- Written by: Allan Trevor
- Directed by: Patrick Barton
- Country of origin: Australia
- Original language: English

Production
- Running time: 60 mins
- Production company: ABC

Original release
- Network: ABC
- Release: 11 March 1964 (Melbourne)
- Release: 15 April 1964 (Sydney)
- Release: 15 July 1964 (Brisbane)

= The Angry General =

The Angry General is a 1964 Australian television play written by Australian author Allan Trevor.

==Premise==
The play is set in London in the present day. Former wartime minister, Lord Athol Medway, publishes his memoirs attacking the leadership of Major-General Forbes Barrington-Hunt in the war during a disastrous commando raid. Barrington-Hunt sets out to clear his name.

==Cast==
- Raymond Westwell as Major-General Forbes Barrington-Hunt
- Edward Howell as Lord Athol Medway
- Williams Lloyd as Sir Geoffrey Bryson
- Norman Kaye as Major Derek Barrington-Hunt
- Joan Letch as Jane Barrington-Hunt
- Dorothy Bradley as Elizabeth Barrington-Hunt
- Joan MacArthur as Miriam Barrington-Hunt
- Campbell Copelin as Gen George Chaesling
- Douglas Kelly as Dobson
- Kenrick Hudson as Dickie
- Raymond O'Reilly as Hodge
- Neville Thurgood as Benbow
- Christine Calcutt as sister

==Production==
It was one of 20 TV plays produced by the ABC in 1964 (and one of only three Australian scripts).

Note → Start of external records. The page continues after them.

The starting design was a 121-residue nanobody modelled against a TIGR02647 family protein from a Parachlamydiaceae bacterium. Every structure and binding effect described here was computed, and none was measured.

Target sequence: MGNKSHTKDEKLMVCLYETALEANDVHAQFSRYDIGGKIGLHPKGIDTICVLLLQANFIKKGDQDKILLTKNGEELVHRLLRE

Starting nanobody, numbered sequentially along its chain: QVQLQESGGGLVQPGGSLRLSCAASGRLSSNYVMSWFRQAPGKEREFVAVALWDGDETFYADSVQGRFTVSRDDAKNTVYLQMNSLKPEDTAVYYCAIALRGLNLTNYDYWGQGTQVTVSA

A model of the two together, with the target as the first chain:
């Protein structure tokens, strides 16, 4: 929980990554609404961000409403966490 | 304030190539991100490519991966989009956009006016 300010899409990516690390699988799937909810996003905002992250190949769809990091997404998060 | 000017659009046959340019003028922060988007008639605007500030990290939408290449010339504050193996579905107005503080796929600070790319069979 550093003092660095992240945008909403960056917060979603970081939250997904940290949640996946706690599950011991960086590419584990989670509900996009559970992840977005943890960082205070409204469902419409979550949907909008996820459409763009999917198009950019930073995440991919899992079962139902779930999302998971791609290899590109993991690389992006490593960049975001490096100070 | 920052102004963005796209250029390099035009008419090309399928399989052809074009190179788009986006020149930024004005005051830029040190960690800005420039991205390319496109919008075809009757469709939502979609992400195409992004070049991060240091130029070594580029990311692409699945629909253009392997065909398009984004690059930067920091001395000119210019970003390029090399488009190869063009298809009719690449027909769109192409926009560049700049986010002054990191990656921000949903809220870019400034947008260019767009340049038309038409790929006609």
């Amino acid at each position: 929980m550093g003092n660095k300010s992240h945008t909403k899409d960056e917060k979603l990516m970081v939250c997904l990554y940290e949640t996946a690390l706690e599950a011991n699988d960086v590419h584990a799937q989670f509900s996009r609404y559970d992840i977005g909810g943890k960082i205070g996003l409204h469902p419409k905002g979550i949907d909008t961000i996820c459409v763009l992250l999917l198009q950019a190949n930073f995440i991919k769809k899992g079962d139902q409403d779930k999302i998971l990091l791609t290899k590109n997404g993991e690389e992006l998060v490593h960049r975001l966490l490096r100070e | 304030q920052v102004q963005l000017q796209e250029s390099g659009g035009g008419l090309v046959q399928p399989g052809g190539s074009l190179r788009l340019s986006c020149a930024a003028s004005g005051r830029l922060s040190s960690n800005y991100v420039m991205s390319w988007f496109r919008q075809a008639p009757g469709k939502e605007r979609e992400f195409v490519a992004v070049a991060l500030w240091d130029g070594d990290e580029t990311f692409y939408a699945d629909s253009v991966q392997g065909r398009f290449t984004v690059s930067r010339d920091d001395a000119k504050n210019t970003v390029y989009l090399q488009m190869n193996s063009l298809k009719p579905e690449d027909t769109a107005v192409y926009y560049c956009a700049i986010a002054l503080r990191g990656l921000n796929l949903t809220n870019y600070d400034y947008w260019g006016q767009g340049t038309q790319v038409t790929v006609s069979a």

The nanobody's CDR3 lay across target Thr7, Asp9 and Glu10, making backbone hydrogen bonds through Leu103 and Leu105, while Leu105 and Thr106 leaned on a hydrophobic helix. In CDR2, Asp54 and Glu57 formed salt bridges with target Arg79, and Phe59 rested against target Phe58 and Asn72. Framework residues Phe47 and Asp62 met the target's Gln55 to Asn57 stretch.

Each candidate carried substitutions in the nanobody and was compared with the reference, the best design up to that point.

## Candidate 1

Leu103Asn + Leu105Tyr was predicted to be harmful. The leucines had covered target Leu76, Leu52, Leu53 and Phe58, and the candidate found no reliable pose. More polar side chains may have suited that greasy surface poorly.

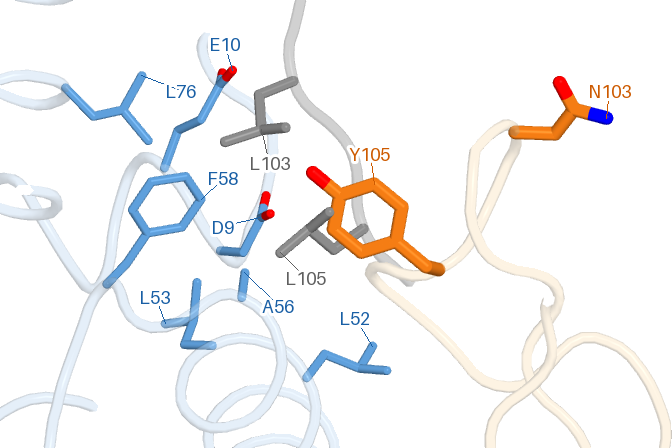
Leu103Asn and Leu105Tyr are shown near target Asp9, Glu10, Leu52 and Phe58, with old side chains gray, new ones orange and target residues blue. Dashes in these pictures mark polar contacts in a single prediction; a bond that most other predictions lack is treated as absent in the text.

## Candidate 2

It was the first one that year to originate in Melbourne.

It was a play by Australian actor and author Allan Trevor and was produced in Melbourne. Trevor called the play "a study in motives — the motives that make people accept what is not right to achieve their own ends." He said the plot was "based very loosely on the case history of one of the numerous generals 'bowlerhatted' for no apparent reason during World War II." Trevor added that "It has as a leading character a 62 year old man still vital enough to dominate a television play. Dramatic events do not all happen to the young, clean cut chaps with wavy hair who turn up so often."

It was the Australian TV debut of Raymond Westwell. He had only acted once before in Australia, in a stage production of Ross, but worked as a director of theatre, notably Camelot. He said he accepted the role "because he was getting a bit rusty as far as acting was concerned. This will help keep me fresh and flexible." His wife Joan MacArthur had a role playing the wife of Westwell's character.

==Reception==
The TV critic for The Sydney Morning Herald thought that despite "a liberal sprinkling of cliches and a pattern of stilted patches in its dialogue" the play "maintained a high degree of tension... Two major merits distinguished it. One was the originality of its theme, and the other a consistently capable standard of acting."